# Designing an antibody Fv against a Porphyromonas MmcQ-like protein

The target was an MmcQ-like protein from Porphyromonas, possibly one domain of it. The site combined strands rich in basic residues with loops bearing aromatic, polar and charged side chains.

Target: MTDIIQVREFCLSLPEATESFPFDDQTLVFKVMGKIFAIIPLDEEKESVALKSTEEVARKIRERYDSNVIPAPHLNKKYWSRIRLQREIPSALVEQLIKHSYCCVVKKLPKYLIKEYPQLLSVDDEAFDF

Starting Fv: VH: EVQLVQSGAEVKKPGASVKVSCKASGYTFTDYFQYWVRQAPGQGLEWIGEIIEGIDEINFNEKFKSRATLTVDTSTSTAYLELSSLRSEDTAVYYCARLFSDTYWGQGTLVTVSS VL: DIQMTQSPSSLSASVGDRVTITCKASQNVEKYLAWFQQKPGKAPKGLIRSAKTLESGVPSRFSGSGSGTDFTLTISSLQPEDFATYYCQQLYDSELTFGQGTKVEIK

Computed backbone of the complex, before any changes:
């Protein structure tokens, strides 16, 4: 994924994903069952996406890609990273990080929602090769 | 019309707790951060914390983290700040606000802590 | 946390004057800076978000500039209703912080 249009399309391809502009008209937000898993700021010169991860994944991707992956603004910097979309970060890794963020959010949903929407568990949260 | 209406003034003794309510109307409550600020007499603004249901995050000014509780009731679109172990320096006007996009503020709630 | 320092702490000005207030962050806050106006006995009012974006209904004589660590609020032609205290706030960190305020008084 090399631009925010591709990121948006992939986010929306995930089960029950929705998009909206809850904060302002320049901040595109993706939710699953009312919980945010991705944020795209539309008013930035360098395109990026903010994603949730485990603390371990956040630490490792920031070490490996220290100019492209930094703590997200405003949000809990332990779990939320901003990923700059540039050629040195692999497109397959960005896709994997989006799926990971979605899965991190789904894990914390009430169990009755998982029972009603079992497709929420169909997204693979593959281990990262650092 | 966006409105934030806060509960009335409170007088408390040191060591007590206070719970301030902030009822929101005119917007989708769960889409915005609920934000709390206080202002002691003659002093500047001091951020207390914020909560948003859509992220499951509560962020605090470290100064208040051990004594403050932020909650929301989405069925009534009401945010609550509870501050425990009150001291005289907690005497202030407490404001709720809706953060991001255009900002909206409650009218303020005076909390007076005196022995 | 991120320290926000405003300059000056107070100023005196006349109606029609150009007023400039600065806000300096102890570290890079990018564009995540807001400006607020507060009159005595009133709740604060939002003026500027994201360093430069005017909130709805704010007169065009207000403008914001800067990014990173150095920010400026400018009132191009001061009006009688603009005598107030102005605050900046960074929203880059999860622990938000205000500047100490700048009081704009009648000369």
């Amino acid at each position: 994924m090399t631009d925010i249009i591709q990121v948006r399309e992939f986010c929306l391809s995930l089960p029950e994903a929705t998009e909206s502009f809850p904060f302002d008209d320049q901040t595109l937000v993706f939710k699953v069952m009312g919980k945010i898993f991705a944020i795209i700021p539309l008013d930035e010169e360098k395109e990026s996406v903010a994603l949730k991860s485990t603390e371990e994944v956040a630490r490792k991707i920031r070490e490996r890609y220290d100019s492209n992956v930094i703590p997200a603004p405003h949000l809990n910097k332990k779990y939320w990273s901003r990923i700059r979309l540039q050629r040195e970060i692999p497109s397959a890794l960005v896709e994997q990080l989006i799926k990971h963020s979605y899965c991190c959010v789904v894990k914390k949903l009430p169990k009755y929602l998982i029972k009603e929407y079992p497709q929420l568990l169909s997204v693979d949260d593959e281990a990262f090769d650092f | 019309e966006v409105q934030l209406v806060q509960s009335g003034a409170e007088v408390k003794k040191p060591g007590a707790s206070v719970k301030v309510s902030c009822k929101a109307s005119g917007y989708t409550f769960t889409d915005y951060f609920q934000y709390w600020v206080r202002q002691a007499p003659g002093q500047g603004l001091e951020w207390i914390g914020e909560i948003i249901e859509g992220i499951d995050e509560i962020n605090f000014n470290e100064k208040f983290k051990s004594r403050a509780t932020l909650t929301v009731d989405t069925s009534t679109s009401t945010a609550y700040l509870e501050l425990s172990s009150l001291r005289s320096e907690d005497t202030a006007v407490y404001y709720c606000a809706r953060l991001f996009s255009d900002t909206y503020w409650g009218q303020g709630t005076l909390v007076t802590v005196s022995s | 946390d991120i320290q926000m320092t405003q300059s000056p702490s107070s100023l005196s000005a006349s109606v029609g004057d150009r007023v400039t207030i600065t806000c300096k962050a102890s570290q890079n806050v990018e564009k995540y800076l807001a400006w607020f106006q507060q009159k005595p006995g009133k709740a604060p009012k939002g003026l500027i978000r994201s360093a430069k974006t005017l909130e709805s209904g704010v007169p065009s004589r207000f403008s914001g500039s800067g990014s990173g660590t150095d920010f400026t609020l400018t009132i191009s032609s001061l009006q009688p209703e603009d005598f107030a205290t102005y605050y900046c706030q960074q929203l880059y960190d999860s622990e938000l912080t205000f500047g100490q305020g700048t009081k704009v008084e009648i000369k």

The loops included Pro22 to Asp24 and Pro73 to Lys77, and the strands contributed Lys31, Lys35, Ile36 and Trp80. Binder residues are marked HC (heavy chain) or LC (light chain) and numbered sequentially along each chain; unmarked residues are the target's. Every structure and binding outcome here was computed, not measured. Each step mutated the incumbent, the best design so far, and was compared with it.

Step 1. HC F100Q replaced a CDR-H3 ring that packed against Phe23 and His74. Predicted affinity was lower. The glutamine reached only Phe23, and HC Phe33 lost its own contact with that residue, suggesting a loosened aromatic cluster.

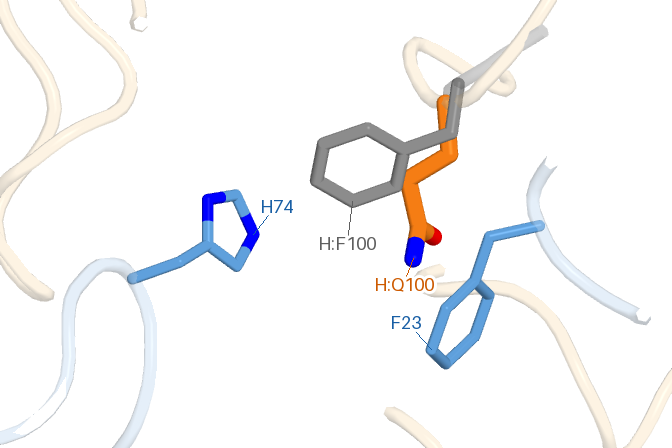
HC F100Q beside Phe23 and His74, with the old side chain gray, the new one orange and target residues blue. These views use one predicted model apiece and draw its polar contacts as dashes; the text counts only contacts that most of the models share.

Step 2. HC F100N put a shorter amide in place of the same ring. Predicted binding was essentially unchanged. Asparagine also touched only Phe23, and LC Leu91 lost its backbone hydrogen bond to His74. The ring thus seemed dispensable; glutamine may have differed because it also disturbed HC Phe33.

==========

**TASK STATEMENT:** Please reproduce the listing exactly, leaving out any pictures.

**RESULT FOR THIS EXERCISE:**
# Designing an antibody Fv against a Porphyromonas MmcQ-like protein

The target was an MmcQ-like protein from Porphyromonas, possibly one domain of it. The site combined strands rich in basic residues with loops bearing aromatic, polar and charged side chains.

Target: MTDIIQVREFCLSLPEATESFPFDDQTLVFKVMGKIFAIIPLDEEKESVALKSTEEVARKIRERYDSNVIPAPHLNKKYWSRIRLQREIPSALVEQLIKHSYCCVVKKLPKYLIKEYPQLLSVDDEAFDF

Starting Fv: VH: EVQLVQSGAEVKKPGASVKVSCKASGYTFTDYFQYWVRQAPGQGLEWIGEIIEGIDEINFNEKFKSRATLTVDTSTSTAYLELSSLRSEDTAVYYCARLFSDTYWGQGTLVTVSS VL: DIQMTQSPSSLSASVGDRVTITCKASQNVEKYLAWFQQKPGKAPKGLIRSAKTLESGVPSRFSGSGSGTDFTLTISSLQPEDFATYYCQQLYDSELTFGQGTKVEIK

Computed backbone of the complex, before any changes:
């Protein structure tokens, strides 16, 4: 994924994903069952996406890609990273990080929602090769 | 019309707790951060914390983290700040606000802590 | 946390004057800076978000500039209703912080 249009399309391809502009008209937000898993700021010169991860994944991707992956603004910097979309970060890794963020959010949903929407568990949260 | 209406003034003794309510109307409550600020007499603004249901995050000014509780009731679109172990320096006007996009503020709630 | 320092702490000005207030962050806050106006006995009012974006209904004589660590609020032609205290706030960190305020008084 090399631009925010591709990121948006992939986010929306995930089960029950929705998009909206809850904060302002320049901040595109993706939710699953009312919980945010991705944020795209539309008013930035360098395109990026903010994603949730485990603390371990956040630490490792920031070490490996220290100019492209930094703590997200405003949000809990332990779990939320901003990923700059540039050629040195692999497109397959960005896709994997989006799926990971979605899965991190789904894990914390009430169990009755998982029972009603079992497709929420169909997204693979593959281990990262650092 | 966006409105934030806060509960009335409170007088408390040191060591007590206070719970301030902030009822929101005119917007989708769960889409915005609920934000709390206080202002002691003659002093500047001091951020207390914020909560948003859509992220499951509560962020605090470290100064208040051990004594403050932020909650929301989405069925009534009401945010609550509870501050425990009150001291005289907690005497202030407490404001709720809706953060991001255009900002909206409650009218303020005076909390007076005196022995 | 991120320290926000405003300059000056107070100023005196006349109606029609150009007023400039600065806000300096102890570290890079990018564009995540807001400006607020507060009159005595009133709740604060939002003026500027994201360093430069005017909130709805704010007169065009207000403008914001800067990014990173150095920010400026400018009132191009001061009006009688603009005598107030102005605050900046960074929203880059999860622990938000205000500047100490700048009081704009009648000369």
């Amino acid at each position: 994924m090399t631009d925010i249009i591709q990121v948006r399309e992939f986010c929306l391809s995930l089960p029950e994903a929705t998009e909206s502009f809850p904060f302002d008209d320049q901040t595109l937000v993706f939710k699953v069952m009312g919980k945010i898993f991705a944020i795209i700021p539309l008013d930035e010169e360098k395109e990026s996406v903010a994603l949730k991860s485990t603390e371990e994944v956040a630490r490792k991707i920031r070490e490996r890609y220290d100019s492209n992956v930094i703590p997200a603004p405003h949000l809990n910097k332990k779990y939320w990273s901003r990923i700059r979309l540039q050629r040195e970060i692999p497109s397959a890794l960005v896709e994997q990080l989006i799926k990971h963020s979605y899965c991190c959010v789904v894990k914390k949903l009430p169990k009755y929602l998982i029972k009603e929407y079992p497709q929420l568990l169909s997204v693979d949260d593959e281990a990262f090769d650092f | 019309e966006v409105q934030l209406v806060q509960s009335g003034a409170e007088v408390k003794k040191p060591g007590a707790s206070v719970k301030v309510s902030c009822k929101a109307s005119g917007y989708t409550f769960t889409d915005y951060f609920q934000y709390w600020v206080r202002q002691a007499p003659g002093q500047g603004l001091e951020w207390i914390g914020e909560i948003i249901e859509g992220i499951d995050e509560i962020n605090f000014n470290e100064k208040f983290k051990s004594r403050a509780t932020l909650t929301v009731d989405t069925s009534t679109s009401t945010a609550y700040l509870e501050l425990s172990s009150l001291r005289s320096e907690d005497t202030a006007v407490y404001y709720c606000a809706r953060l991001f996009s255009d900002t909206y503020w409650g009218q303020g709630t005076l909390v007076t802590v005196s022995s | 946390d991120i320290q926000m320092t405003q300059s000056p702490s107070s100023l005196s000005a006349s109606v029609g004057d150009r007023v400039t207030i600065t806000c300096k962050a102890s570290q890079n806050v990018e564009k995540y800076l807001a400006w607020f106006q507060q009159k005595p006995g009133k709740a604060p009012k939002g003026l500027i978000r994201s360093a430069k974006t005017l909130e709805s209904g704010v007169p065009s004589r207000f403008s914001g500039s800067g990014s990173g660590t150095d920010f400026t609020l400018t009132i191009s032609s001061l009006q009688p209703e603009d005598f107030a205290t102005y605050y900046c706030q960074q929203l880059y960190d999860s622990e938000l912080t205000f500047g100490q305020g700048t009081k704009v008084e009648i000369k």

The loops included Pro22 to Asp24 and Pro73 to Lys77, and the strands contributed Lys31, Lys35, Ile36 and Trp80. Binder residues are marked HC (heavy chain) or LC (light chain) and numbered sequentially along each chain; unmarked residues are the target's. Every structure and binding outcome here was computed, not measured. Each step mutated the incumbent, the best design so far, and was compared with it.

Step 1. HC F100Q replaced a CDR-H3 ring that packed against Phe23 and His74. Predicted affinity was lower. The glutamine reached only Phe23, and HC Phe33 lost its own contact with that residue, suggesting a loosened aromatic cluster.

HC F100Q beside Phe23 and His74, with the old side chain gray, the new one orange and target residues blue. These views use one predicted model apiece and draw its polar contacts as dashes; the text counts only contacts that most of the models share.

Step 2. HC F100N put a shorter amide in place of the same ring. Predicted binding was essentially unchanged. Asparagine also touched only Phe23, and LC Leu91 lost its backbone hydrogen bond to His74. The ring thus seemed dispensable; glutamine may have differed because it also disturbed HC Phe33.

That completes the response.